[WHAT TO WORK ON]: Within the entries below, find every line that has the string "near", then copy it.

DATA SUPPLIED: Begin

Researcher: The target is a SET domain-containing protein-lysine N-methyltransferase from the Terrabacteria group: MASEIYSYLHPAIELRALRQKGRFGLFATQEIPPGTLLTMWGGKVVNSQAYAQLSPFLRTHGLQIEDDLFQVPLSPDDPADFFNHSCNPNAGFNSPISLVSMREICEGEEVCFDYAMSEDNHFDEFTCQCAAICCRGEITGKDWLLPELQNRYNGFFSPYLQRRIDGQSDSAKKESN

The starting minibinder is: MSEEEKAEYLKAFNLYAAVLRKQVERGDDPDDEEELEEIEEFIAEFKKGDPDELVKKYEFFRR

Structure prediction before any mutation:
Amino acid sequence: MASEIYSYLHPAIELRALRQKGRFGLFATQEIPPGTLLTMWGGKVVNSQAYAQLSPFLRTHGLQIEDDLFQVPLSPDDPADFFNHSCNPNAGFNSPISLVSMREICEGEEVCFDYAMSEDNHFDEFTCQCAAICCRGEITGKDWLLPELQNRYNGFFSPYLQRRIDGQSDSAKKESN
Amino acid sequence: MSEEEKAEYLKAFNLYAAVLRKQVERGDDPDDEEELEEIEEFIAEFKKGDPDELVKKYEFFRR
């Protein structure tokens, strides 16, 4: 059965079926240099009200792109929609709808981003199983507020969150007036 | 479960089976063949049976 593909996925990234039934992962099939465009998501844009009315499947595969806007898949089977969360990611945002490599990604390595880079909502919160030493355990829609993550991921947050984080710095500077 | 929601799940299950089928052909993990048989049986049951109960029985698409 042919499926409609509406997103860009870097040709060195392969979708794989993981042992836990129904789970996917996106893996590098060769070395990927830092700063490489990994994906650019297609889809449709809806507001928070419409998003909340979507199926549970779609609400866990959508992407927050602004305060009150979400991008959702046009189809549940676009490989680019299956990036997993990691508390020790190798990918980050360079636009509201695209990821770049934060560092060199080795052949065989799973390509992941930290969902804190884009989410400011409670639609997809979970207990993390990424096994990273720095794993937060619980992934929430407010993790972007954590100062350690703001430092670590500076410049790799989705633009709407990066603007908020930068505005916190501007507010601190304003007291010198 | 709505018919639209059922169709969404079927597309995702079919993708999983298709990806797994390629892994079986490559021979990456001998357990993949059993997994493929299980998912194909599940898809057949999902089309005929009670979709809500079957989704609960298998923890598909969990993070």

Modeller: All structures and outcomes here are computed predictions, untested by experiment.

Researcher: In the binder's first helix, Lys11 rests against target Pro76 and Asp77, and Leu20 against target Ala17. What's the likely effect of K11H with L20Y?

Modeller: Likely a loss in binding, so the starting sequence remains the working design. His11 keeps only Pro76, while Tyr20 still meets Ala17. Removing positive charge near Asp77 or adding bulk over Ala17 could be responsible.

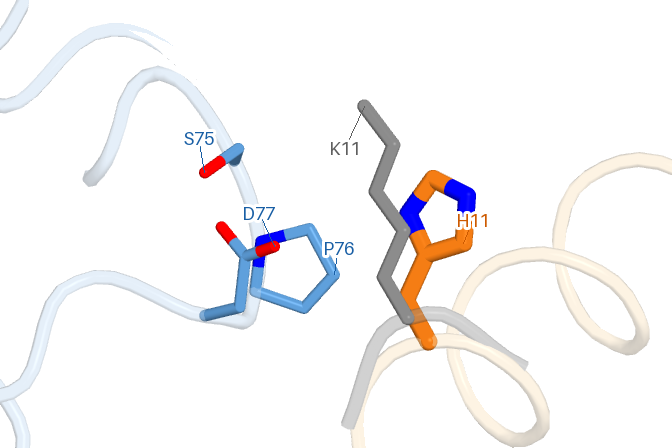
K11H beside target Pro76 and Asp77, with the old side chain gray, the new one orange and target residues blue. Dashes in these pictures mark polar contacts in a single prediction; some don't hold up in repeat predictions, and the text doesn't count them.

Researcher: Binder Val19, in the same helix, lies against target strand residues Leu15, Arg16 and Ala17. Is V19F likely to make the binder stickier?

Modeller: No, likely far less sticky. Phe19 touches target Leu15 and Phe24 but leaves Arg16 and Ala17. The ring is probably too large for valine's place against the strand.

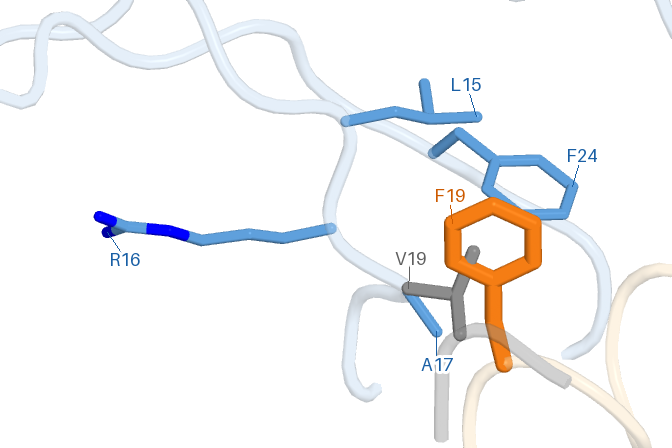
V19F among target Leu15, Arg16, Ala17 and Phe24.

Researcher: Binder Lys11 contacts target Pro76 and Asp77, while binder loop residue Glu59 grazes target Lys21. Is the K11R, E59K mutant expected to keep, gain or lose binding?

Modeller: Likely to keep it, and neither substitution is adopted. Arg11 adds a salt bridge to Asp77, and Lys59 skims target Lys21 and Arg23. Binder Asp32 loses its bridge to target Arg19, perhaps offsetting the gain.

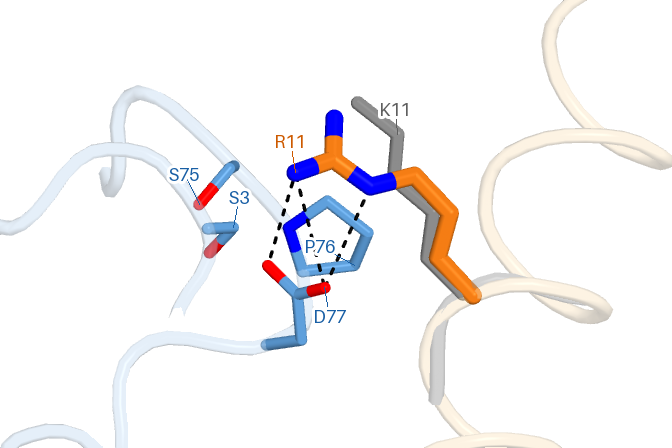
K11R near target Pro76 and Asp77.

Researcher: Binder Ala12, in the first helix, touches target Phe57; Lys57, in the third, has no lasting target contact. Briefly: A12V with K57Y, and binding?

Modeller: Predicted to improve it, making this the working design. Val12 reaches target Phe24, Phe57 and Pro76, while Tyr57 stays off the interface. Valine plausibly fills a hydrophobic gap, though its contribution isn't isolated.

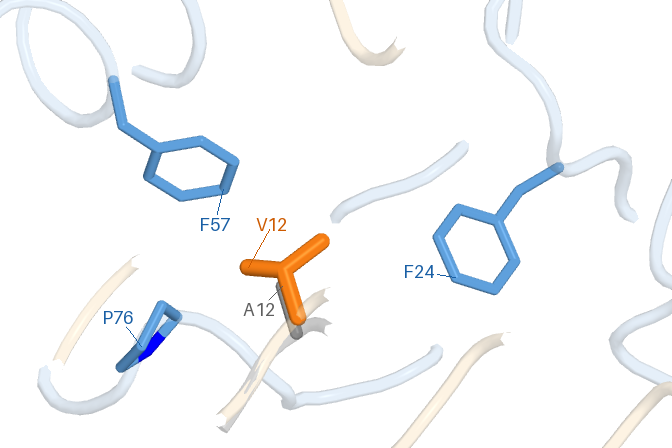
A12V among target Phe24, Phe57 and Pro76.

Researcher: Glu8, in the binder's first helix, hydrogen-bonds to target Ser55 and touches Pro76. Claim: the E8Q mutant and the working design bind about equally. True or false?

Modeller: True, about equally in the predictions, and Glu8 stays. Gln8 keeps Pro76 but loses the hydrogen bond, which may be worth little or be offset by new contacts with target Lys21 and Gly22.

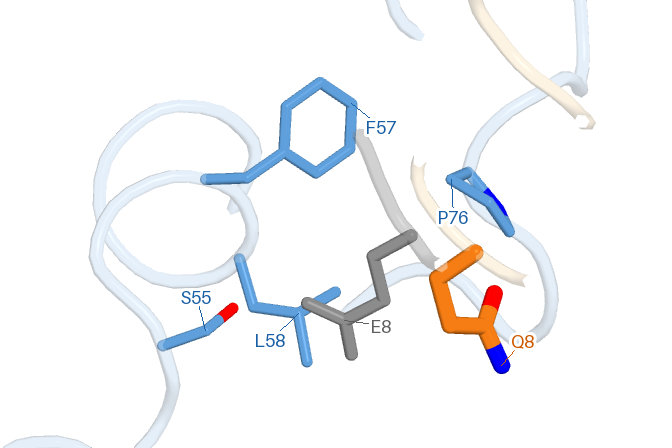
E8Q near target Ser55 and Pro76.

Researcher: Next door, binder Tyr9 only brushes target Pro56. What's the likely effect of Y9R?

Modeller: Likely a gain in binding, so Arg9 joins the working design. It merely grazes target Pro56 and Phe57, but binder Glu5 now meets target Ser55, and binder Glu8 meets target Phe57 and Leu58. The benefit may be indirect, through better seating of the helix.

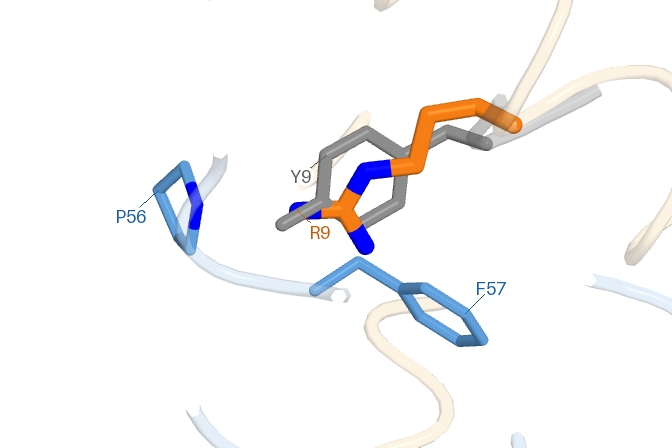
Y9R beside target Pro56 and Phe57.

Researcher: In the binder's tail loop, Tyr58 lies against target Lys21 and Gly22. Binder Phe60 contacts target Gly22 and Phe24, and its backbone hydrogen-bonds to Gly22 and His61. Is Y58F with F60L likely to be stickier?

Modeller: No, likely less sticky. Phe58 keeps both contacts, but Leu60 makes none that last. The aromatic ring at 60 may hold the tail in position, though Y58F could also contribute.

DATA SUPPLIED: End

[REPLY TO THE TASK]:
Modeller: Likely a loss in binding, so the starting sequence remains the working design. His11 keeps only Pro76, while Tyr20 still meets Ala17. Removing positive charge near Asp77 or adding bulk over Ala17 could be responsible.
K11R near target Pro76 and Asp77.
E8Q near target Ser55 and Pro76.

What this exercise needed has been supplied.